In the business community this is called synergy. It’s when the whole is greater than the sum of the parts.

Ecclesiastes 4:9 (NLT)

Two people can accomplish more than twice as much as one; they get a better return for their labour.

The point is that our alliances – our friendships – are important. We need them. We were created for them.

We spur our friends on when they feel like quitting.

We encourage them when all seems hopeless.

We celebrate with then over their victories and weep with them over their losses.

When our friends do something noble, we praise them in public.

When they do something awful, we correct them in private.

When others attack them, we defend them.

When others forsake them, we stick with them.

When the weight of life tries to crush them, we hold them up and share the load.

And our friends do the same for us.

That’s 1+1=3. That’s synergy. That’s you and me doing more and enduring more and growing more together than either of us could ever do alone.
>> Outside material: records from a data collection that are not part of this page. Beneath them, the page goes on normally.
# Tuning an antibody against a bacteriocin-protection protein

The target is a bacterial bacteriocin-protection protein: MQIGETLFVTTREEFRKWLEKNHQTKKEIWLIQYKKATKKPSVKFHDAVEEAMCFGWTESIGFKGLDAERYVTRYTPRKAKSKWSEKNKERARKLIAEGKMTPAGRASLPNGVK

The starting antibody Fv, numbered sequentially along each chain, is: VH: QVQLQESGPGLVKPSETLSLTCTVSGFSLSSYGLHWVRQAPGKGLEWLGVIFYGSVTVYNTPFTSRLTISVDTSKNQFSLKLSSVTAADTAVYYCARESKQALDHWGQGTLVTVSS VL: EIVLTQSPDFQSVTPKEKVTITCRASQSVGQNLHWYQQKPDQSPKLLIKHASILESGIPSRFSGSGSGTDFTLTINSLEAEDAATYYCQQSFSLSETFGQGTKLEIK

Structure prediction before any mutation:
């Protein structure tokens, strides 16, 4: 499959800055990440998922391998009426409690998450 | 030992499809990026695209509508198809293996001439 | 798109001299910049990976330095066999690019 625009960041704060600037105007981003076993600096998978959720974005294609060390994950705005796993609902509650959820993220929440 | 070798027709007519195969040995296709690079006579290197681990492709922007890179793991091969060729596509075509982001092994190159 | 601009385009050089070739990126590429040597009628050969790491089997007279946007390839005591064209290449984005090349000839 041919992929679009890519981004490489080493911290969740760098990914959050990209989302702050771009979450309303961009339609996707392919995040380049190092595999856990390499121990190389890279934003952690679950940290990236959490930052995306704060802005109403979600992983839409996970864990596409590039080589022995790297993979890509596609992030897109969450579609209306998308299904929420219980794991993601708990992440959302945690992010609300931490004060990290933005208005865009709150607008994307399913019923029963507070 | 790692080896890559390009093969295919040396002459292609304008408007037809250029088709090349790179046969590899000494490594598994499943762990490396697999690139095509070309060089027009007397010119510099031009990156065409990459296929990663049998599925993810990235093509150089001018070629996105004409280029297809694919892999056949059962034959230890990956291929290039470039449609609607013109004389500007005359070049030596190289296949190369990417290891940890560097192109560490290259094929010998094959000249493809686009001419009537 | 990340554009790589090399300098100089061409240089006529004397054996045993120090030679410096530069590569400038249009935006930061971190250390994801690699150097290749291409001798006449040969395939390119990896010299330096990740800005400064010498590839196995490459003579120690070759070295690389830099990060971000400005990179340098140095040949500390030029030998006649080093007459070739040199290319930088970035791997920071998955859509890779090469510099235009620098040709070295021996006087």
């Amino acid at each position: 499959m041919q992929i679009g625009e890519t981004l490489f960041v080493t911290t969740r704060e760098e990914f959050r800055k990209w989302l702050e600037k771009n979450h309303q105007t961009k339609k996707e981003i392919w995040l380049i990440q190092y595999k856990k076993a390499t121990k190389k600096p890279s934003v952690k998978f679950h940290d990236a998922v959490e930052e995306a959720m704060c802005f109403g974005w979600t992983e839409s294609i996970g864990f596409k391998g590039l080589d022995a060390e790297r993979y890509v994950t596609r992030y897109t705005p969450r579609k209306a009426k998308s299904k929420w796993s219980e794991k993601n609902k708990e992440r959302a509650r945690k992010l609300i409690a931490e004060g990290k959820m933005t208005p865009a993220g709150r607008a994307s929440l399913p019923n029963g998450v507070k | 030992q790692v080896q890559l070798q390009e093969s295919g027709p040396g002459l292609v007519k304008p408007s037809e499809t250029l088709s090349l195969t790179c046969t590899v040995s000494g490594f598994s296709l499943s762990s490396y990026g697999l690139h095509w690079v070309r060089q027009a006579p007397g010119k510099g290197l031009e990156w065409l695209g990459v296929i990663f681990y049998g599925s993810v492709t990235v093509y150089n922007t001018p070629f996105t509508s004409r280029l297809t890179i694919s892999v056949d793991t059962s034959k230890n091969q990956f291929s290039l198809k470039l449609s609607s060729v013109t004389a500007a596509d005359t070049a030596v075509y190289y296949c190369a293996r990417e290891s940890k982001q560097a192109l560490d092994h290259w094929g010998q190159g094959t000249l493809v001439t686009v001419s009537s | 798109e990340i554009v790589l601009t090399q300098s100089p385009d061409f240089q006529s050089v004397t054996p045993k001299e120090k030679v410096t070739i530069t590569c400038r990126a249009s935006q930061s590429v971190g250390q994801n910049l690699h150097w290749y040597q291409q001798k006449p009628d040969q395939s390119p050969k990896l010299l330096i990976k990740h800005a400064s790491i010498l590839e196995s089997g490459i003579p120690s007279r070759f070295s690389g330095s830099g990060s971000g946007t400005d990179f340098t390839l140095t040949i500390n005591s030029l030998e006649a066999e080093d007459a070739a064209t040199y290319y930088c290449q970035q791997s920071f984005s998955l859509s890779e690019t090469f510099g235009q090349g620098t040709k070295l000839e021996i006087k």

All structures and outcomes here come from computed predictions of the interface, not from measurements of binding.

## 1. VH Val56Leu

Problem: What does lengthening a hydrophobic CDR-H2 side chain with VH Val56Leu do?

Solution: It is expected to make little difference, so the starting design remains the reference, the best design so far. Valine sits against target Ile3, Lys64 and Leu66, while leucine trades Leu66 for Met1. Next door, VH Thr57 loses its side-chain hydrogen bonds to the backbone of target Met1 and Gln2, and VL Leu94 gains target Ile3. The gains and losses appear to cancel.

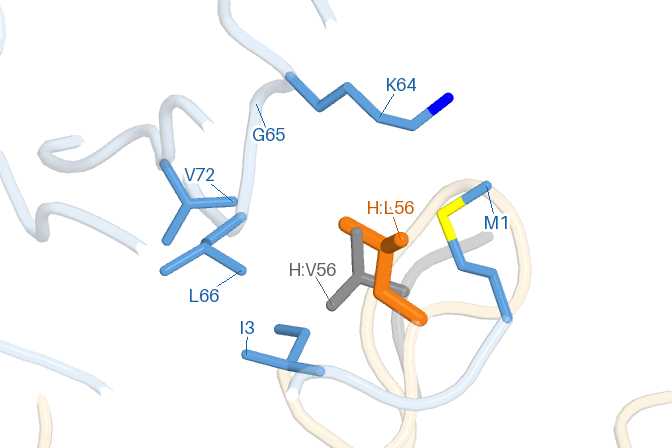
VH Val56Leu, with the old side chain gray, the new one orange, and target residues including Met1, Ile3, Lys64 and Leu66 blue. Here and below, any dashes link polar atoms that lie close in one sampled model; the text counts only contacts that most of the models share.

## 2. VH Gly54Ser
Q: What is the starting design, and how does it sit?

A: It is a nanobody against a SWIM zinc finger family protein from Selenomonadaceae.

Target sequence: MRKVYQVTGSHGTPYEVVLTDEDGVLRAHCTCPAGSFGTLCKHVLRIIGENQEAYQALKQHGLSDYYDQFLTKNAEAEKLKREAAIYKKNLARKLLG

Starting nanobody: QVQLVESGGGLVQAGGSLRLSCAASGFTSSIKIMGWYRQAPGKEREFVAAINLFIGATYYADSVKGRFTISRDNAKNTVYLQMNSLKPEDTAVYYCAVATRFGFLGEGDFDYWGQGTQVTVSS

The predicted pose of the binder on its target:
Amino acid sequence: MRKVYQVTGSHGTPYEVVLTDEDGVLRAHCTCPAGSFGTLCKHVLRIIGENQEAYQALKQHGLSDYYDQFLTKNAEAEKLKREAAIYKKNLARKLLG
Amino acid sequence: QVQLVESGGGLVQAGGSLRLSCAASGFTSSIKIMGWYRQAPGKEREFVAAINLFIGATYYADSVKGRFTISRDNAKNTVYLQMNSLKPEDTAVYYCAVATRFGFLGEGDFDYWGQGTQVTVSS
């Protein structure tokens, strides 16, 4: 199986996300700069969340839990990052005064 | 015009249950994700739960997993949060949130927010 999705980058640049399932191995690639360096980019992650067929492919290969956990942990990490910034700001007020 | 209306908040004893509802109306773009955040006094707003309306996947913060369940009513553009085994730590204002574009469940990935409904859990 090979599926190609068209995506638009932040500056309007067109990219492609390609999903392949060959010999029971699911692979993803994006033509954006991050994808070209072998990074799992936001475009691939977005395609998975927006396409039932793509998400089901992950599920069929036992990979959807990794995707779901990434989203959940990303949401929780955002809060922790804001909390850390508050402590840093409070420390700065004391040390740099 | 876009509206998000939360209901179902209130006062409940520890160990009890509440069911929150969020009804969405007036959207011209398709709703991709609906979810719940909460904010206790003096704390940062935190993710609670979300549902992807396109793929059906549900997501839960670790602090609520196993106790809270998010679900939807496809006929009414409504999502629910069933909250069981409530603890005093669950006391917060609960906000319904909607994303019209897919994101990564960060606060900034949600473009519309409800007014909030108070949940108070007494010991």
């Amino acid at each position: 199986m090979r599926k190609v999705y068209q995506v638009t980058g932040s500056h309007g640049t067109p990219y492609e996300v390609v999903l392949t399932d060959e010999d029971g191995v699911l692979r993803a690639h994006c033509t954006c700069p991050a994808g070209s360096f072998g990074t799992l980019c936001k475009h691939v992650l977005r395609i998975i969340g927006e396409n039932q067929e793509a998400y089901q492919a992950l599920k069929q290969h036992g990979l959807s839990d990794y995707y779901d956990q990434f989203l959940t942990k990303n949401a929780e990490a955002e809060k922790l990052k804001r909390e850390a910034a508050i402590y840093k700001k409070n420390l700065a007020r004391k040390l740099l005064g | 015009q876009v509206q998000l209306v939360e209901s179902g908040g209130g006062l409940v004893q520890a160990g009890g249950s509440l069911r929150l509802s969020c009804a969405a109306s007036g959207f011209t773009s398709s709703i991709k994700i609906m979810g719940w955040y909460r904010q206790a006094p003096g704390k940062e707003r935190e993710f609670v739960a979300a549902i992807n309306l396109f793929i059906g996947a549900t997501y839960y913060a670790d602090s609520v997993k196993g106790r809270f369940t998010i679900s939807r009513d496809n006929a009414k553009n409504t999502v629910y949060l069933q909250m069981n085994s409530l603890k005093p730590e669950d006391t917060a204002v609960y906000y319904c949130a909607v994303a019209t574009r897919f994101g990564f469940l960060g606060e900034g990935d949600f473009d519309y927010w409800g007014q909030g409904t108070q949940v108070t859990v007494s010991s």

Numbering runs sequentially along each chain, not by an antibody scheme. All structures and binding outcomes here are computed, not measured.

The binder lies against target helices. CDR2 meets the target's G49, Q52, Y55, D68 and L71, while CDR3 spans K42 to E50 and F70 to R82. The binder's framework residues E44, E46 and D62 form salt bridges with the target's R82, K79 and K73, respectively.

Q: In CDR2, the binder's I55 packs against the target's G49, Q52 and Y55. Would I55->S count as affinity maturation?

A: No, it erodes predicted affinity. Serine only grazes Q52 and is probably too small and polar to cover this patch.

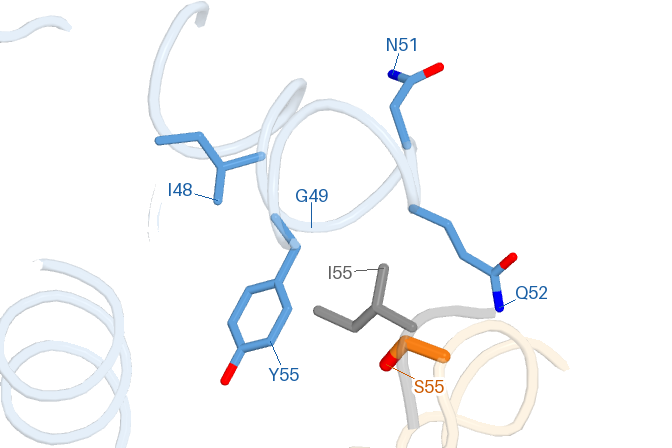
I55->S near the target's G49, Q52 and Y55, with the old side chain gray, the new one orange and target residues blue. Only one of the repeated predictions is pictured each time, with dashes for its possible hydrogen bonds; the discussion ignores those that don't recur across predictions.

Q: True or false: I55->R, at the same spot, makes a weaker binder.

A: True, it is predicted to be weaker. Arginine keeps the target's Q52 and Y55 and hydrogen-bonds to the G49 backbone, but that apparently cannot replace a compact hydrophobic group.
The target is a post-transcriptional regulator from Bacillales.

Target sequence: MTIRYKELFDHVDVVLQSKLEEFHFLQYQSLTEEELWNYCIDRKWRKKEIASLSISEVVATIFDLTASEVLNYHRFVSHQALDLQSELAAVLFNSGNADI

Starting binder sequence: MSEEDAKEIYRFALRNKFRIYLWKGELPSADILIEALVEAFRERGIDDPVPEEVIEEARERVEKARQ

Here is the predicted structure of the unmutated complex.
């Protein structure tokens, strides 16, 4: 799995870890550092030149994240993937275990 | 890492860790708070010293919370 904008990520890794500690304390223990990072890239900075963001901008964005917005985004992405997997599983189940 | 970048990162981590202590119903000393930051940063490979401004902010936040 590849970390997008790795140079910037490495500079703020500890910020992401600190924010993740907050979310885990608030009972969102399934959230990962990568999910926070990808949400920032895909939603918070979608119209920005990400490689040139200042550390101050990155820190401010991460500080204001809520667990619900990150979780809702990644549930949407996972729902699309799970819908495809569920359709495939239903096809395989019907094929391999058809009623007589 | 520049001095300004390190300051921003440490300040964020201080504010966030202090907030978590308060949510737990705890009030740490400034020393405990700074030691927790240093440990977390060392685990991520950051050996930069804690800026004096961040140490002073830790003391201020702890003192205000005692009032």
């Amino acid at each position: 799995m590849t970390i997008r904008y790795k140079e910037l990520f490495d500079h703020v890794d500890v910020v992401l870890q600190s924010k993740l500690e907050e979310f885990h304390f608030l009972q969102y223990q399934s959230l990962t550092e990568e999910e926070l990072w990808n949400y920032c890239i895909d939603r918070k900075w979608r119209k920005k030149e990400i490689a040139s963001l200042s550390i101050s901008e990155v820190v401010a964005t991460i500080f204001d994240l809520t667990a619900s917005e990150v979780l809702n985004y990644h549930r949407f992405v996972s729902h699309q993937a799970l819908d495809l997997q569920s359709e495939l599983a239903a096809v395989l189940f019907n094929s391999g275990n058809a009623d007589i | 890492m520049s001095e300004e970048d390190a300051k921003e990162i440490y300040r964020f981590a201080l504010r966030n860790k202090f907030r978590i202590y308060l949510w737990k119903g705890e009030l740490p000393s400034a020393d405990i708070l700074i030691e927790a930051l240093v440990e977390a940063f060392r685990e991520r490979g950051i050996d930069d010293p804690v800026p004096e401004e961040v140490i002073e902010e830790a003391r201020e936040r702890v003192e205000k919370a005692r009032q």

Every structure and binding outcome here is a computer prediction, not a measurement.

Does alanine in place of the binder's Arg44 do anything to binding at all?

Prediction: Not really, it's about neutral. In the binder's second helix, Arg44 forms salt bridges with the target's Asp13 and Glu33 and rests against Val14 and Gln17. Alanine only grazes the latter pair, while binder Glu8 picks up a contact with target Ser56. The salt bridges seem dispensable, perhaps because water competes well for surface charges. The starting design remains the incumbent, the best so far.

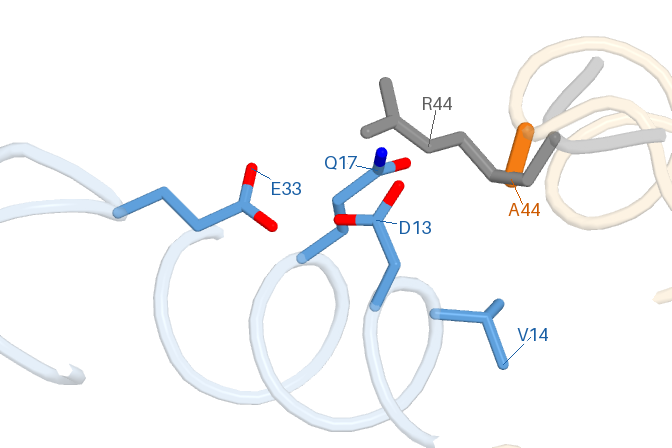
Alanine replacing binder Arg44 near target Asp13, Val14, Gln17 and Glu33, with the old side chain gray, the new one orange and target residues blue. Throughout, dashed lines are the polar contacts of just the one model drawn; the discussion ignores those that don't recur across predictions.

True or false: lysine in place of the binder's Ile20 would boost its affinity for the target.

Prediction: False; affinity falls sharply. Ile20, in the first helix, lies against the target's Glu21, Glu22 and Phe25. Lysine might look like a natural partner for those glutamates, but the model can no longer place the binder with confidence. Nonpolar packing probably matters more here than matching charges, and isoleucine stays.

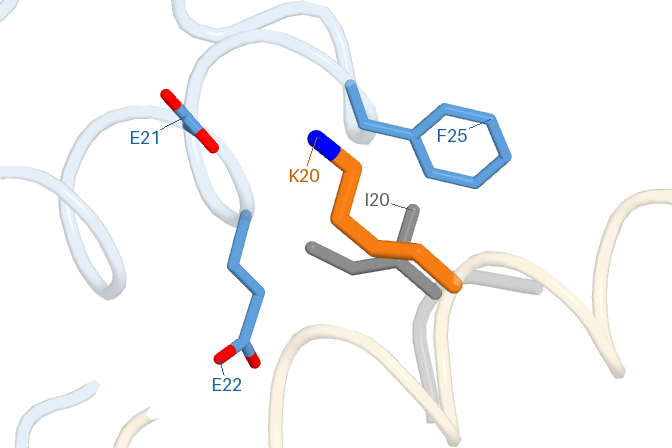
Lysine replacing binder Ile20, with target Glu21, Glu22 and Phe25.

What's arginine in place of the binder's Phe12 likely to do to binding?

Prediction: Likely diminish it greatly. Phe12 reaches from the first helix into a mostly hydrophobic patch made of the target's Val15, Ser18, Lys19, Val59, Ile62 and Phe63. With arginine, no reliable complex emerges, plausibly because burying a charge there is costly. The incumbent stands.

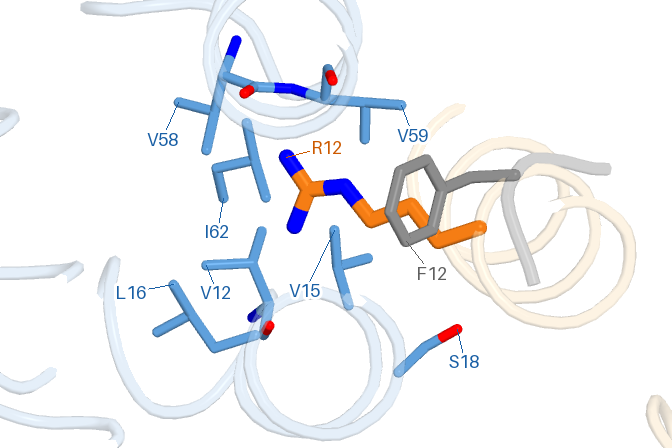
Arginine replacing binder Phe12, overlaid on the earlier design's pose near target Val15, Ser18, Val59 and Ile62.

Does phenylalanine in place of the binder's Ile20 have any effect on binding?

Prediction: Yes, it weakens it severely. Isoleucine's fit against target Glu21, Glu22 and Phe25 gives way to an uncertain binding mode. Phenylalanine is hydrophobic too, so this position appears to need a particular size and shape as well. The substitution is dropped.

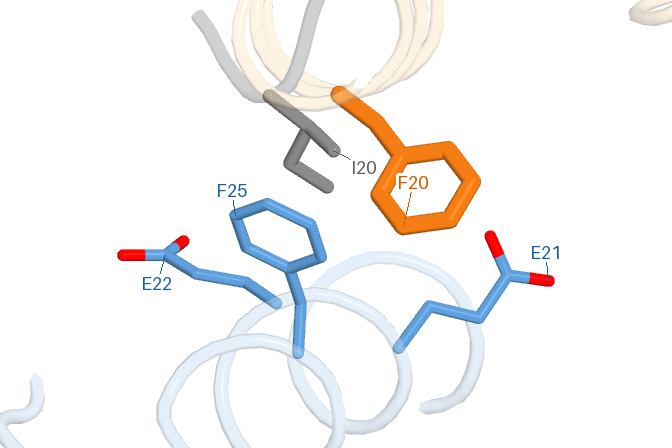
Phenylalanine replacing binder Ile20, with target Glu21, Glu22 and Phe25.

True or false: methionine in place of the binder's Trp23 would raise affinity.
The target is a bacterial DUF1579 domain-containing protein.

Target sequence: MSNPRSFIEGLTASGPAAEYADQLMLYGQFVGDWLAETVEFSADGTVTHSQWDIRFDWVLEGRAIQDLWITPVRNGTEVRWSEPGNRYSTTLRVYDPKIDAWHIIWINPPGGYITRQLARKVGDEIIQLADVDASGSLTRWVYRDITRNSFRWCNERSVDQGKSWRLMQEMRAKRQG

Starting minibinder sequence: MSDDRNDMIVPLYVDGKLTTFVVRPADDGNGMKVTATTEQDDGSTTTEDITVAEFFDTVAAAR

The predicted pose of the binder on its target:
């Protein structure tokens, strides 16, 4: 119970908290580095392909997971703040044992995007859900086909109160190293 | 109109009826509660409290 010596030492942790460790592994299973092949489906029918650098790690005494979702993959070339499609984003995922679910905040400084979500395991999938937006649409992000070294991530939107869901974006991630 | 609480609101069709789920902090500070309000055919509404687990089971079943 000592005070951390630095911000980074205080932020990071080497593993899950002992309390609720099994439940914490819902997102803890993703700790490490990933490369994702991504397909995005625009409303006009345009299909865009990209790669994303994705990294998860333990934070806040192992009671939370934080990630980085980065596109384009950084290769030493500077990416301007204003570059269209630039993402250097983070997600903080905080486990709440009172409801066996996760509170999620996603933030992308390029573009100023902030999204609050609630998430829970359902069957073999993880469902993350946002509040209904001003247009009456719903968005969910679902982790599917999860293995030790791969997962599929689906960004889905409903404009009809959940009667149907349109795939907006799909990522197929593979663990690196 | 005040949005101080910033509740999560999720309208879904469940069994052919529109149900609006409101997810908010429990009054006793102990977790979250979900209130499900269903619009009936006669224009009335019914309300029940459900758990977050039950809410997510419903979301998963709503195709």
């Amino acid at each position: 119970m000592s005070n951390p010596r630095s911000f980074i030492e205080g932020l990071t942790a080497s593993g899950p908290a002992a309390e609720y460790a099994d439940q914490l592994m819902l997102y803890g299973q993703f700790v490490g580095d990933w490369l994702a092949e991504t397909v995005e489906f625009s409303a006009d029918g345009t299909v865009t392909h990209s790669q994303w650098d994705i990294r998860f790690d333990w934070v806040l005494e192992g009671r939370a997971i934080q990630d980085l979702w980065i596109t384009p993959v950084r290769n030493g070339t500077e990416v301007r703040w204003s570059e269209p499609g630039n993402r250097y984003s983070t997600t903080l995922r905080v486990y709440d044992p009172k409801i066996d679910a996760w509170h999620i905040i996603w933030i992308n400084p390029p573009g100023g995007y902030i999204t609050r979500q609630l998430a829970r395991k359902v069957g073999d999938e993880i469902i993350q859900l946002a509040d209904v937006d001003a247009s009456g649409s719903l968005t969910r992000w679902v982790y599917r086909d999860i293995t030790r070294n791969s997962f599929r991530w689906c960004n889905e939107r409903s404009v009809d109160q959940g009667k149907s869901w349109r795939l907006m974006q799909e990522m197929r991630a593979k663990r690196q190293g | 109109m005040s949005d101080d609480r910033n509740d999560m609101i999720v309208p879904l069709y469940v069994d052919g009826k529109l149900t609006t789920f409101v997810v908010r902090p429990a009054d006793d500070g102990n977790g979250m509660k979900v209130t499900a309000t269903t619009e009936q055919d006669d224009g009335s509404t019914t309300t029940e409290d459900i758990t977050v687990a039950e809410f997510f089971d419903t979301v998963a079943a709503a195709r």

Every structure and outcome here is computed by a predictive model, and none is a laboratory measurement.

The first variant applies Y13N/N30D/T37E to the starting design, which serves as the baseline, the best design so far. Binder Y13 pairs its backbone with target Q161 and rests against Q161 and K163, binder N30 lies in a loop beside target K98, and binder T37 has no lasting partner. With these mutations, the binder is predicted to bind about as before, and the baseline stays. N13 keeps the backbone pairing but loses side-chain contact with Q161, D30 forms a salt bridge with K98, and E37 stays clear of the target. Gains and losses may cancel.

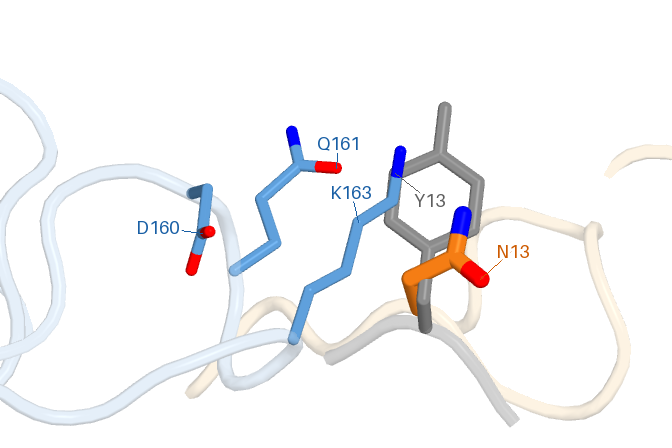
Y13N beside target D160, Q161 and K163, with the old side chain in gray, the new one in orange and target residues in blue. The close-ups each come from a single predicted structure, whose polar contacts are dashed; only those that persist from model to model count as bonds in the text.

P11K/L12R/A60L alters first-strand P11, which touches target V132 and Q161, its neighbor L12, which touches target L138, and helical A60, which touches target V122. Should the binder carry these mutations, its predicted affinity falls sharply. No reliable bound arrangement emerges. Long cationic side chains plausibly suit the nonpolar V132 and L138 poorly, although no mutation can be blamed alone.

I usually try to provide an opportunity for you to do something about the message. This morning, what I’ve done is this: I’ve included a few questions at the end of your notes for you to consider at your leisure. I’d encourage you to take a few minutes alone sometime – perhaps this afternoon – and go through them.

Application Questions:

1. Are you loyal to your friends, even when they are not present? Do you defend them when you hear others gossiping about them?

2. How do you respond when your friends turn on you? Do you retaliate in anger or do you patiently try to understand the issues?

3. Do you invest yourself into your relationships, or are you only interested in what’s in it for you?

4. Are you there when your friends need you the most, or is that the time you avoid them?

5. Do you believe in your friends? Do you put a “10” on their foreheads? Do you add value to their lives?